__Exercise details__
Read through the material below and copy each line in which the word "could" occurs.

__Material for the task__
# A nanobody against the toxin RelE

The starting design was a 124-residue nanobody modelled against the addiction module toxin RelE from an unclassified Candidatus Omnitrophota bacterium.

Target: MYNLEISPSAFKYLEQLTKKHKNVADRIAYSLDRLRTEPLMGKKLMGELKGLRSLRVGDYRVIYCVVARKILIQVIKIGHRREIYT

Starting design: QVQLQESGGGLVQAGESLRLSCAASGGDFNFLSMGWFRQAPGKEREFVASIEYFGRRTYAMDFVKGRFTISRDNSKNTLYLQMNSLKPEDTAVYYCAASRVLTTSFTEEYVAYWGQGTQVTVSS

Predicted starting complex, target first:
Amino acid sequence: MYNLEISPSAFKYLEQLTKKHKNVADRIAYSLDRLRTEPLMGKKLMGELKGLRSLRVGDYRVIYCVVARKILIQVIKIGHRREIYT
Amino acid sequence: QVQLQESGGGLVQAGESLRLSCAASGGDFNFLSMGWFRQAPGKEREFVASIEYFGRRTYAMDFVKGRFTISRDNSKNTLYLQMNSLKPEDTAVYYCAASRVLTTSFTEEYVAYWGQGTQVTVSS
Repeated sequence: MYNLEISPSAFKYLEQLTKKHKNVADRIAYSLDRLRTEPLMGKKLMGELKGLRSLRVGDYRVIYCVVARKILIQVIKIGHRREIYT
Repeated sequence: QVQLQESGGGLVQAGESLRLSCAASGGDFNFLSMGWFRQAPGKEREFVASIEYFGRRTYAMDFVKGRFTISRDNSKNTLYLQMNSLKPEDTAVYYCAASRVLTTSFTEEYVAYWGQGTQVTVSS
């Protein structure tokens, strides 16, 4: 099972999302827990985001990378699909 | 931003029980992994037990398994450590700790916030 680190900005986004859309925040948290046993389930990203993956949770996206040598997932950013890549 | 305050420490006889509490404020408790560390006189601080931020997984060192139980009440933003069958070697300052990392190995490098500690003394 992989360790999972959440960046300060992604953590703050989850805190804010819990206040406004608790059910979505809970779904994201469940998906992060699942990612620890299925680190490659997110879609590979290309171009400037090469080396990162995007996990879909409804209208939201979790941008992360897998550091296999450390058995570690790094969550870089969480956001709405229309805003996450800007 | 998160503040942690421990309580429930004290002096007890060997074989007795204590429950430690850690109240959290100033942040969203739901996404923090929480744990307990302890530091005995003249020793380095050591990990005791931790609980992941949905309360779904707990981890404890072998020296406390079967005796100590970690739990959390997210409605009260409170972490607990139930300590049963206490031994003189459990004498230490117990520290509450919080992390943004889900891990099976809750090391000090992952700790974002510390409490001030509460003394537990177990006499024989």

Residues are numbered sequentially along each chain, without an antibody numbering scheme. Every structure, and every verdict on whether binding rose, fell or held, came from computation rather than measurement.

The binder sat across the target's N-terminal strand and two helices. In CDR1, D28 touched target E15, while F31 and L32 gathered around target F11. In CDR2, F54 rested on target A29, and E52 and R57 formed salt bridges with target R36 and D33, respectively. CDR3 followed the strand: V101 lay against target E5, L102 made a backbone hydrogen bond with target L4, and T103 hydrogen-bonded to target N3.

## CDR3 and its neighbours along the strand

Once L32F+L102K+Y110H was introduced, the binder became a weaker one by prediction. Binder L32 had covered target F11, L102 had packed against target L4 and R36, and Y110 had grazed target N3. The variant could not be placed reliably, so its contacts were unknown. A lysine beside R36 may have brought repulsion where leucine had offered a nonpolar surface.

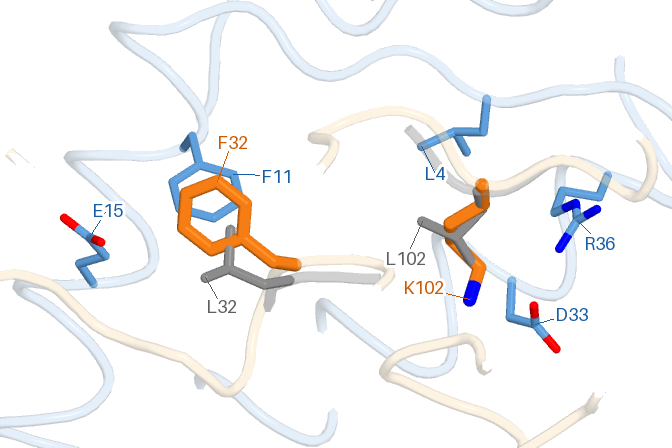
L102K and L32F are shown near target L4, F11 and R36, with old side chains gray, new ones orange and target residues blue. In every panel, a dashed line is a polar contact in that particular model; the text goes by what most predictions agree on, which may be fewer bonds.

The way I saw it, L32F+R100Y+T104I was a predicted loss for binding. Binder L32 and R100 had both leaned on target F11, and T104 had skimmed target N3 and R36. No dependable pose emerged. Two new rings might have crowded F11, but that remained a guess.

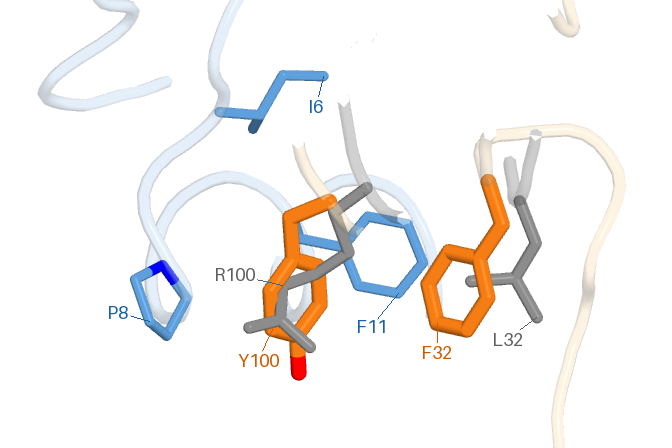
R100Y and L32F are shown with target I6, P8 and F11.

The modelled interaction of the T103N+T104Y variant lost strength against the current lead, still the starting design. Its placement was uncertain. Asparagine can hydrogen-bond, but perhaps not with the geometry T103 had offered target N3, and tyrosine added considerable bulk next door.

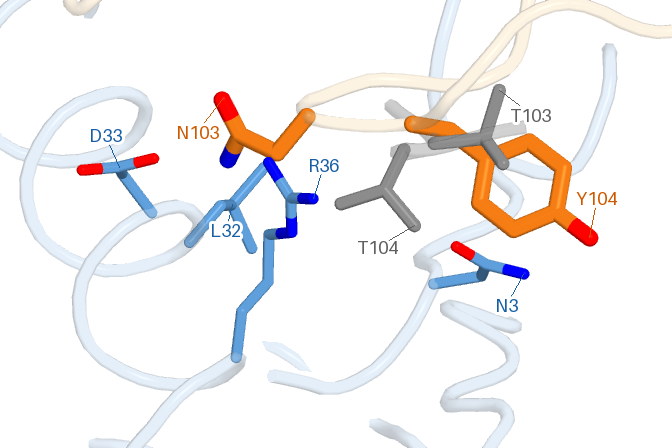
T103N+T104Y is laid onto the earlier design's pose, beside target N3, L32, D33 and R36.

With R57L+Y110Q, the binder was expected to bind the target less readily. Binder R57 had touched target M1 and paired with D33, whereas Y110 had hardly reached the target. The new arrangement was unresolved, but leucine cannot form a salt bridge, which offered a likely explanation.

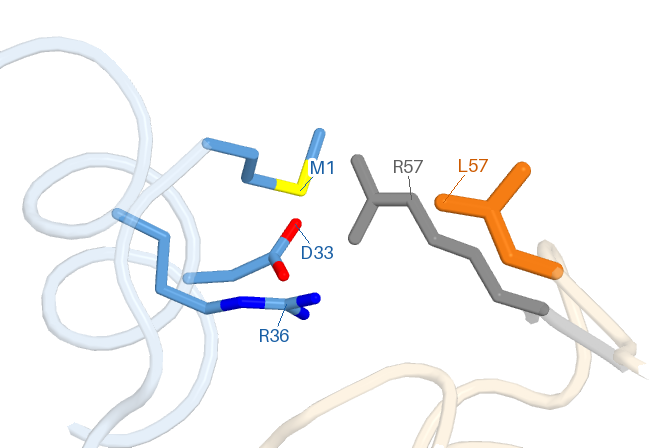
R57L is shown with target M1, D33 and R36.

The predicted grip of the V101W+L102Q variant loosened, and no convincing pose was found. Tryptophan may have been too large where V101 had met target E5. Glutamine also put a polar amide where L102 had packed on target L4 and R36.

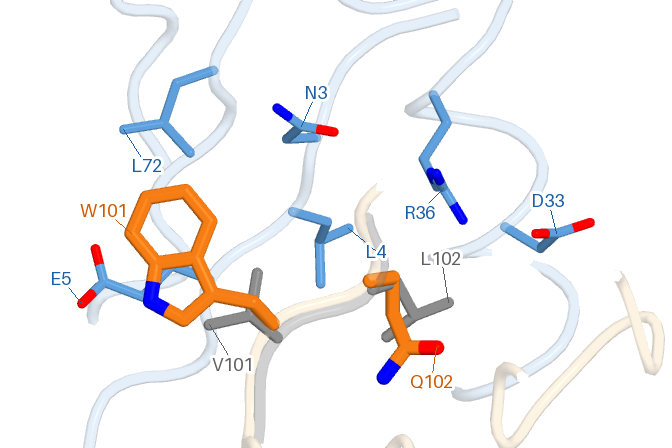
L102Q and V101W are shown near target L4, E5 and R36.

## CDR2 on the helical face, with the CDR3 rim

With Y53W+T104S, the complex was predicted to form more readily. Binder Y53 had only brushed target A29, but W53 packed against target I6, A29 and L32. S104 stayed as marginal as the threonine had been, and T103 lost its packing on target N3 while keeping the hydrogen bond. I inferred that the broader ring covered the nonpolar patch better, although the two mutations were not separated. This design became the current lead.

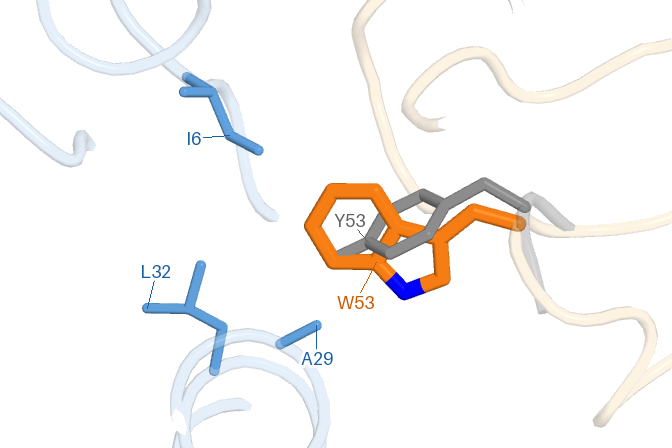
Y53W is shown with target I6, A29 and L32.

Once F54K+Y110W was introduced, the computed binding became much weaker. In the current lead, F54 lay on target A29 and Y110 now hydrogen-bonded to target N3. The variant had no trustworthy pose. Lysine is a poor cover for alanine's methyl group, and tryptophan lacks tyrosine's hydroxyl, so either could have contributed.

__Written reply__
Once L32F+L102K+Y110H was introduced, the binder became a weaker one by prediction. Binder L32 had covered target F11, L102 had packed against target L4 and R36, and Y110 had grazed target N3. The variant could not be placed reliably, so its contacts were unknown. A lysine beside R36 may have brought repulsion where leucine had offered a nonpolar surface.
Once F54K+Y110W was introduced, the computed binding became much weaker. In the current lead, F54 lay on target A29 and Y110 now hydrogen-bonded to target N3. The variant had no trustworthy pose. Lysine is a poor cover for alanine's methyl group, and tryptophan lacks tyrosine's hydroxyl, so either could have contributed.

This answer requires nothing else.